══ DATA TO EXAMINE

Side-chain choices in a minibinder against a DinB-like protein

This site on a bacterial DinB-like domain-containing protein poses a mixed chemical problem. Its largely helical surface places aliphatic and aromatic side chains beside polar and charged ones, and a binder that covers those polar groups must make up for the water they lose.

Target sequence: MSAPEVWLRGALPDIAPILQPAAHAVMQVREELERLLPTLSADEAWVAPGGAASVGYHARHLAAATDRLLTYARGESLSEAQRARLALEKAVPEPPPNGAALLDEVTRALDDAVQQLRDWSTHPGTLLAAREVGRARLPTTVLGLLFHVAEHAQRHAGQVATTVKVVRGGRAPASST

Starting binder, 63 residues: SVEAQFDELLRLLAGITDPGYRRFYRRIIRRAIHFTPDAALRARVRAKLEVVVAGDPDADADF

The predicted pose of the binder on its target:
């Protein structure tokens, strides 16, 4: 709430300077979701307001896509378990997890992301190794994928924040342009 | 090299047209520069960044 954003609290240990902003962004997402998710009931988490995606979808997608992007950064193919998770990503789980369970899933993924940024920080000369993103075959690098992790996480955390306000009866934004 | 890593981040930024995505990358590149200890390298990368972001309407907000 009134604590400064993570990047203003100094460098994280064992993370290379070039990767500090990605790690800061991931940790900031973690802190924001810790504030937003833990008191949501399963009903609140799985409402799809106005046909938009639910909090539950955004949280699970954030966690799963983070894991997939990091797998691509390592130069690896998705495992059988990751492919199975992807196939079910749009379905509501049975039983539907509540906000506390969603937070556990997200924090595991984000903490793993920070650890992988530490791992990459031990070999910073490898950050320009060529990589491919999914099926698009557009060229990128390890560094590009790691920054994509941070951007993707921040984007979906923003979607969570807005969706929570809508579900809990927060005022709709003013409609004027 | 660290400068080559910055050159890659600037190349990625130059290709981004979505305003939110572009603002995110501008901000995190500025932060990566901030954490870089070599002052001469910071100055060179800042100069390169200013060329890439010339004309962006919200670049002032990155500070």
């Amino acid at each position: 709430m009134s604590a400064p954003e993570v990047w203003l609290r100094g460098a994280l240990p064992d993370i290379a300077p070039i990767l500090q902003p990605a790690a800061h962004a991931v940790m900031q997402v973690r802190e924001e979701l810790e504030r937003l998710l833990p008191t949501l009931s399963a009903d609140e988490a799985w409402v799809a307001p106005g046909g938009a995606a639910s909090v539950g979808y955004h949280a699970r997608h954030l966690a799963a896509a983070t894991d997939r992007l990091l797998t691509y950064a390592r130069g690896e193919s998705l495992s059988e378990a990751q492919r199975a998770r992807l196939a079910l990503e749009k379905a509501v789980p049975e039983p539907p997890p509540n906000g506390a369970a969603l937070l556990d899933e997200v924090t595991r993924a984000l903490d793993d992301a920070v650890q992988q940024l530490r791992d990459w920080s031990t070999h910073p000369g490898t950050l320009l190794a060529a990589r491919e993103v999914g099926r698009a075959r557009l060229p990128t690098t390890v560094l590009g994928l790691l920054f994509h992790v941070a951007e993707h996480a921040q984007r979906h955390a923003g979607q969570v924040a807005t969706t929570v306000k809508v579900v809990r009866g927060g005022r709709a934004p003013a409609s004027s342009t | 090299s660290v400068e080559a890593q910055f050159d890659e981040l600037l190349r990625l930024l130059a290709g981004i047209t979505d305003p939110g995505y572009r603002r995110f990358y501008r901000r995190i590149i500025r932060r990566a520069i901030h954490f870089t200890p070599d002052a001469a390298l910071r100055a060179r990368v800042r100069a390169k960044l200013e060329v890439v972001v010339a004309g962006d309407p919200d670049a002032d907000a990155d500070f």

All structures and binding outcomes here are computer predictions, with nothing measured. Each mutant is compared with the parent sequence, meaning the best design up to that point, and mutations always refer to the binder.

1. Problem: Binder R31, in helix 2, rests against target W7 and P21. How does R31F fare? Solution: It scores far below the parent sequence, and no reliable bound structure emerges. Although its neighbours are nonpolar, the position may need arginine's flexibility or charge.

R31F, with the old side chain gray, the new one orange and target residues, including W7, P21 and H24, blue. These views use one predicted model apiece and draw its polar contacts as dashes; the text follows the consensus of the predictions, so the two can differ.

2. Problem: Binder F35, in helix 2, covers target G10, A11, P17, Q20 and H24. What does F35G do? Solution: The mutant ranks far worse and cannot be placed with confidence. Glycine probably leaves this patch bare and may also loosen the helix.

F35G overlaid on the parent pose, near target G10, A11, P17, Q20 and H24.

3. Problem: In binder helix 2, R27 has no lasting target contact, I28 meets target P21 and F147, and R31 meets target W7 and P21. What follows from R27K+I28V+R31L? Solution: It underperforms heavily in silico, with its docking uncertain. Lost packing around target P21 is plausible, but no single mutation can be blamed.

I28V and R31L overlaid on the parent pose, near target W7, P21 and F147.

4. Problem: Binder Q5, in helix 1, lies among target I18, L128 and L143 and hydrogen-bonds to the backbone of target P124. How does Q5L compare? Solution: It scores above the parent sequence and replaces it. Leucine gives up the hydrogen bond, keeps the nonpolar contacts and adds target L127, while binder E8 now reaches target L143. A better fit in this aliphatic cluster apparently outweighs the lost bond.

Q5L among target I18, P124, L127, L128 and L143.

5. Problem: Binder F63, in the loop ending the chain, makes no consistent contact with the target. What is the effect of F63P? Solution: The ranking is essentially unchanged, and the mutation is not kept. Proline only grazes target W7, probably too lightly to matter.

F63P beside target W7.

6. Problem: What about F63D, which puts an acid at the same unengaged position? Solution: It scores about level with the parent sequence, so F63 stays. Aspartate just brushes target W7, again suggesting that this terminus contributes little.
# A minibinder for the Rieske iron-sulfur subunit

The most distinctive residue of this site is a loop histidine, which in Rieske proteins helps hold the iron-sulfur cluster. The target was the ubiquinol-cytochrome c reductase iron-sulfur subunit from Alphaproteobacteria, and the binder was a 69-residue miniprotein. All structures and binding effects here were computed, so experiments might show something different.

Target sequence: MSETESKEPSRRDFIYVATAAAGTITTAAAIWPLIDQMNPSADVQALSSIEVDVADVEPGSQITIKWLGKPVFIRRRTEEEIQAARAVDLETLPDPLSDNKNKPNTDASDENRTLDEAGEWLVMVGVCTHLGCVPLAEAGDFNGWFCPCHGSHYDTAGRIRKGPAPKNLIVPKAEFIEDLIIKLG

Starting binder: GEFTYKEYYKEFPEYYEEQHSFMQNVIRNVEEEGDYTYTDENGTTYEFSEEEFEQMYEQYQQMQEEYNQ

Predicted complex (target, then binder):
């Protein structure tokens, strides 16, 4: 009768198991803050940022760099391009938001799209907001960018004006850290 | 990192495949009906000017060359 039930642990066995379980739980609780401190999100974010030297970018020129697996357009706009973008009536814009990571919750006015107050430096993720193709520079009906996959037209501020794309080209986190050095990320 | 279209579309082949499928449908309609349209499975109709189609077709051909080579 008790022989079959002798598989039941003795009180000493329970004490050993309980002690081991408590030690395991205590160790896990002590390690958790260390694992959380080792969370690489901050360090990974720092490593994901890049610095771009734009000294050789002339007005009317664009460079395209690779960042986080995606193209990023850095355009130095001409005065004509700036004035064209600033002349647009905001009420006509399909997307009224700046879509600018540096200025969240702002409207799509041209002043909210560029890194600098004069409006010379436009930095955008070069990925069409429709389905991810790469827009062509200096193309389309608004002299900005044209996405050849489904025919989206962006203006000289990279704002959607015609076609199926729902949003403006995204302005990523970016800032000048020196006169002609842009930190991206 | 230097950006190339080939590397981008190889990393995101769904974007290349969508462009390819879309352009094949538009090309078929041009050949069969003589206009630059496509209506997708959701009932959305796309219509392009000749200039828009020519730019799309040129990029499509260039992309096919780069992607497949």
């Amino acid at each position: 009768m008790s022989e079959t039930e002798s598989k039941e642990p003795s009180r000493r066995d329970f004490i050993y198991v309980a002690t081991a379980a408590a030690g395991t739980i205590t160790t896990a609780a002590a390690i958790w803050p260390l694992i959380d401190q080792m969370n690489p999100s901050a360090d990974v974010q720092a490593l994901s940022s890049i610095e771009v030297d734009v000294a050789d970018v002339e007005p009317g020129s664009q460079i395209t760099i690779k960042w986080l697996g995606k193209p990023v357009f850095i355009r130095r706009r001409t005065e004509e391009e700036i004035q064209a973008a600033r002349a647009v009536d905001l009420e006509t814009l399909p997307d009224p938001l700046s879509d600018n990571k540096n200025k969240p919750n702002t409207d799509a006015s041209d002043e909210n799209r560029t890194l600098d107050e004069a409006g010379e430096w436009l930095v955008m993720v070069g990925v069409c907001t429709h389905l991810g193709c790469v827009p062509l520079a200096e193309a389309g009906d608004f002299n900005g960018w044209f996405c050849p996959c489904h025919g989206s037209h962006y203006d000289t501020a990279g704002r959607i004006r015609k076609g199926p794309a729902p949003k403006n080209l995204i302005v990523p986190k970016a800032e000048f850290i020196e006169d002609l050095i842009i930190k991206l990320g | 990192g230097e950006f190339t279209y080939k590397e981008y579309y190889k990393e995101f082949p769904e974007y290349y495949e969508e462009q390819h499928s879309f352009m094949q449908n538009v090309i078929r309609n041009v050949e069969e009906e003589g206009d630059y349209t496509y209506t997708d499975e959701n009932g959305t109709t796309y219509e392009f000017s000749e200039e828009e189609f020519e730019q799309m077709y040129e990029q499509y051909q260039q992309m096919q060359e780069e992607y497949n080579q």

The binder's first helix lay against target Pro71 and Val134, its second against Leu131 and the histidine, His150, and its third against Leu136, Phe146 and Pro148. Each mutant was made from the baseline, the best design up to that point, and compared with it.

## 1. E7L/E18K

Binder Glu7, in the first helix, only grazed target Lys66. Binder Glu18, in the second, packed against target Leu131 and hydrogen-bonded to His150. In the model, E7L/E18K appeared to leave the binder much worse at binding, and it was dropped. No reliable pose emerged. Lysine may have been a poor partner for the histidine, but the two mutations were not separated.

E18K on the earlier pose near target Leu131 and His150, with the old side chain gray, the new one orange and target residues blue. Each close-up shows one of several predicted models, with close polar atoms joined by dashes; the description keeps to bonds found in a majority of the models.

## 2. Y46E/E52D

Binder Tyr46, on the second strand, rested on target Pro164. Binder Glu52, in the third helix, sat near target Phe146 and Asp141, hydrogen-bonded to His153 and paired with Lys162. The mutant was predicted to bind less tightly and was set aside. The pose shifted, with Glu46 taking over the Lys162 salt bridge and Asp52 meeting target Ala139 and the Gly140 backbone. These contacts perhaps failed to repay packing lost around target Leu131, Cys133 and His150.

════

▸ WORK TO COMPLETE
Start at the first line of the data above. Stop after the line containing "Starting binder, 63", reproducing each line exactly and adding nothing.

▸ RESPONSE AREA
Side-chain choices in a minibinder against a DinB-like protein

This site on a bacterial DinB-like domain-containing protein poses a mixed chemical problem. Its largely helical surface places aliphatic and aromatic side chains beside polar and charged ones, and a binder that covers those polar groups must make up for the water they lose.

Target sequence: MSAPEVWLRGALPDIAPILQPAAHAVMQVREELERLLPTLSADEAWVAPGGAASVGYHARHLAAATDRLLTYARGESLSEAQRARLALEKAVPEPPPNGAALLDEVTRALDDAVQQLRDWSTHPGTLLAAREVGRARLPTTVLGLLFHVAEHAQRHAGQVATTVKVVRGGRAPASST

Starting binder, 63 residues: SVEAQFDELLRLLAGITDPGYRRFYRRIIRRAIHFTPDAALRARVRAKLEVVVAGDPDADADF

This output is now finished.